Suppose that $X$ is a compact (smooth) $n$-manifold and $E \to X$ be a rank $N$ smooth (complex) vector bundle. Choose finite covering $(U_i)_i$ by domains of the charts $\varphi:U_i \to V_i \subset \mathbb{R}^n$ and let $h_i:E|_{U_i} \to V_i \times \mathbb{C}^N$ be a collection of trivialisations (composed with $\varphi_i \times id$ in order to land in the product $V_i \times \mathbb{C}^N$). Let $h_{i*}$ be a induced map $h_{i*}\xi=h_i \circ \xi \circ \varphi_i^{-1}$ acting from $\Gamma^{\infty}(U_i,E|{U_i})$ to $\Gamma^{\infty}(V_i,\mathbb{C}^N)$ which can be indentified with $[C^{\infty}(V_i)]^N$. Let $(f_i)_i$ be a smooth partition of unity subordinate to $(U_i)_i$ and put $$||\xi||_{s,E}:=\Sigma_i||h_{i*}(f_i\xi)||_{s,\mathbb{R}^n}$$ where on the right hand side we have usual Sobolev $s$-norm given by $\Big(\int_{\mathbb{R}^n}|\hat{f}(y)|^2(1+|y|^2)^sdy\Big)^{\frac{1}{2}}$. In this definition we made three non canonical choices: of coordinates, of trivialisations and of partition of unity. I would therefore like to ask

Why these norms are equivalent for different choices of coordinates/trivialisations/partition of unity?

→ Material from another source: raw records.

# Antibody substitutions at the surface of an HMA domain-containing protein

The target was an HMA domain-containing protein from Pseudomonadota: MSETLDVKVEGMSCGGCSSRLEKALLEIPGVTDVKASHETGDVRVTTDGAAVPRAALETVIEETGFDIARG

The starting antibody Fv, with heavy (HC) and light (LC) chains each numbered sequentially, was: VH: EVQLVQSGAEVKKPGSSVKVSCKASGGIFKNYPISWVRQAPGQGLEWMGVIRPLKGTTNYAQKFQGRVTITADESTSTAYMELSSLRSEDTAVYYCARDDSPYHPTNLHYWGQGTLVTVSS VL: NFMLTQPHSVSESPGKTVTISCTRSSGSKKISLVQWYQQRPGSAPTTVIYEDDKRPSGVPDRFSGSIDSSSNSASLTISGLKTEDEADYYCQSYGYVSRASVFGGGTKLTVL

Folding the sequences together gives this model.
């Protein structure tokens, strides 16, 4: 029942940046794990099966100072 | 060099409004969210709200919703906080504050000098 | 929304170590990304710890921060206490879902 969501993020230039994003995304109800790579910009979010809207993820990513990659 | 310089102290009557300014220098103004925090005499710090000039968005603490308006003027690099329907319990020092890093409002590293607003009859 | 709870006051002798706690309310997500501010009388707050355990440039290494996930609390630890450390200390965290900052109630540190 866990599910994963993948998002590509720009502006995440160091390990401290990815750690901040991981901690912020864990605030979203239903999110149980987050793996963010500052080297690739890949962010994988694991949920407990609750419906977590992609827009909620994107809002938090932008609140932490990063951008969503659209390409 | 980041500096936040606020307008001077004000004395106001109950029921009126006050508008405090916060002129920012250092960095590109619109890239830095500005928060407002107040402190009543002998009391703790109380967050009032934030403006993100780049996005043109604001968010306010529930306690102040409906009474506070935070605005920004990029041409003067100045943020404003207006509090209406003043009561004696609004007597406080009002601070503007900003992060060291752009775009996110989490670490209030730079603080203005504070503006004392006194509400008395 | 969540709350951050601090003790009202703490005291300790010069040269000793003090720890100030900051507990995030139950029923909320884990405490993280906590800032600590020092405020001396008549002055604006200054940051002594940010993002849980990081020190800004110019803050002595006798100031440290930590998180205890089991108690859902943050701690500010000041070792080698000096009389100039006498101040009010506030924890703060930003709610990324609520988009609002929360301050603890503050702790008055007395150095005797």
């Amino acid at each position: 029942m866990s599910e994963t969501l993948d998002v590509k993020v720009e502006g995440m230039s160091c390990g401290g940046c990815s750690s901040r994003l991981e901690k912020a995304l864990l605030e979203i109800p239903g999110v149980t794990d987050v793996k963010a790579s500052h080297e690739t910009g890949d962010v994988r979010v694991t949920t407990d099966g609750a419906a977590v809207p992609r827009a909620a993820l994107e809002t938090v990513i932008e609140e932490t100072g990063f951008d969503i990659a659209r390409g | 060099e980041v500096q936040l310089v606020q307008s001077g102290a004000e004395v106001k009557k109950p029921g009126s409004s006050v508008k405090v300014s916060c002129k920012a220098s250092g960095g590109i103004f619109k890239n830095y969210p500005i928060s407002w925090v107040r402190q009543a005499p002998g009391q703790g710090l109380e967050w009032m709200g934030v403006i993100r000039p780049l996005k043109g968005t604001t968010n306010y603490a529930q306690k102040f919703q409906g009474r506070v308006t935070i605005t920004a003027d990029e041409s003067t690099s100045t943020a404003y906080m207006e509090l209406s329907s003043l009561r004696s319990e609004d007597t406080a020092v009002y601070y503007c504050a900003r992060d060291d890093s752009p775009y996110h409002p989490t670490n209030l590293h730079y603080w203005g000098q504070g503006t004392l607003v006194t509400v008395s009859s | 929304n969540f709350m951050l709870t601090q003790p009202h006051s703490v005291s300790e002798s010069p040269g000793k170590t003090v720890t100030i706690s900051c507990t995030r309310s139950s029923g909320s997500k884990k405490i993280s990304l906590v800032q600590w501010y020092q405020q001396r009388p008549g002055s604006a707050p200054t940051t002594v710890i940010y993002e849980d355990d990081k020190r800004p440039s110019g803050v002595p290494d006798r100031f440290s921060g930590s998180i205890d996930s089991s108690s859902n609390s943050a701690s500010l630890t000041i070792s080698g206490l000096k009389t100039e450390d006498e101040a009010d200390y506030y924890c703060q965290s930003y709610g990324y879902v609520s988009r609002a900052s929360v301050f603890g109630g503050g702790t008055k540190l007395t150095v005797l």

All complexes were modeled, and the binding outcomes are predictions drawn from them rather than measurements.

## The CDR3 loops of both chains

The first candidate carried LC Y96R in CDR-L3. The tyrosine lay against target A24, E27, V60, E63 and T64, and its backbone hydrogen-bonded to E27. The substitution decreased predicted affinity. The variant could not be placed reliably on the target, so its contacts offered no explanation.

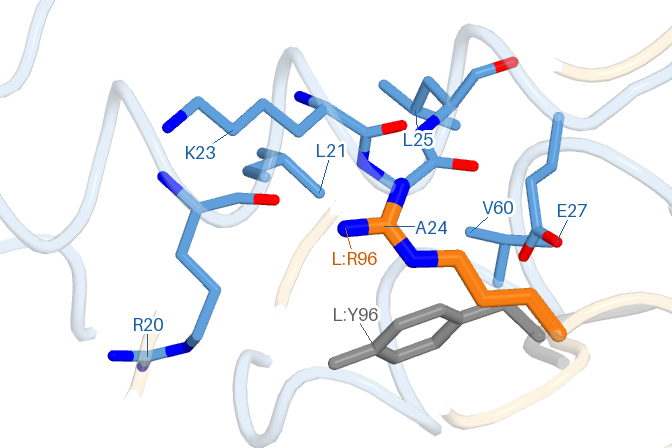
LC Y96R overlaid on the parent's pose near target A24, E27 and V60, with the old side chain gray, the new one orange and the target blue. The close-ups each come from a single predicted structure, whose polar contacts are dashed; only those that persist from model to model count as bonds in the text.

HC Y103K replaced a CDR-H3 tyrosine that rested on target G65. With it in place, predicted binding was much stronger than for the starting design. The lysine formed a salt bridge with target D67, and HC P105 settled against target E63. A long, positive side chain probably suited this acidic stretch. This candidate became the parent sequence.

Moreover, for $s=0$ we can consider the scalar product $$(\xi,\eta):=\int_X\langle\xi(x),\eta(x) \rangle d\mu(x)$$ as an integral with respect to the Riemannian density $d\mu$ and $\langle \cdot,- \rangle$ is a Hermitian metric on $E$.

Why the norm coming from this calar product is equivalent to the norm introduced above with $s=0$?

This question is motivated by the considerations in Chapter IV of Wells' book "Differential Analysis on Complex Manifolds" where details are left to the reader. However I don't see why these questions have to be easy.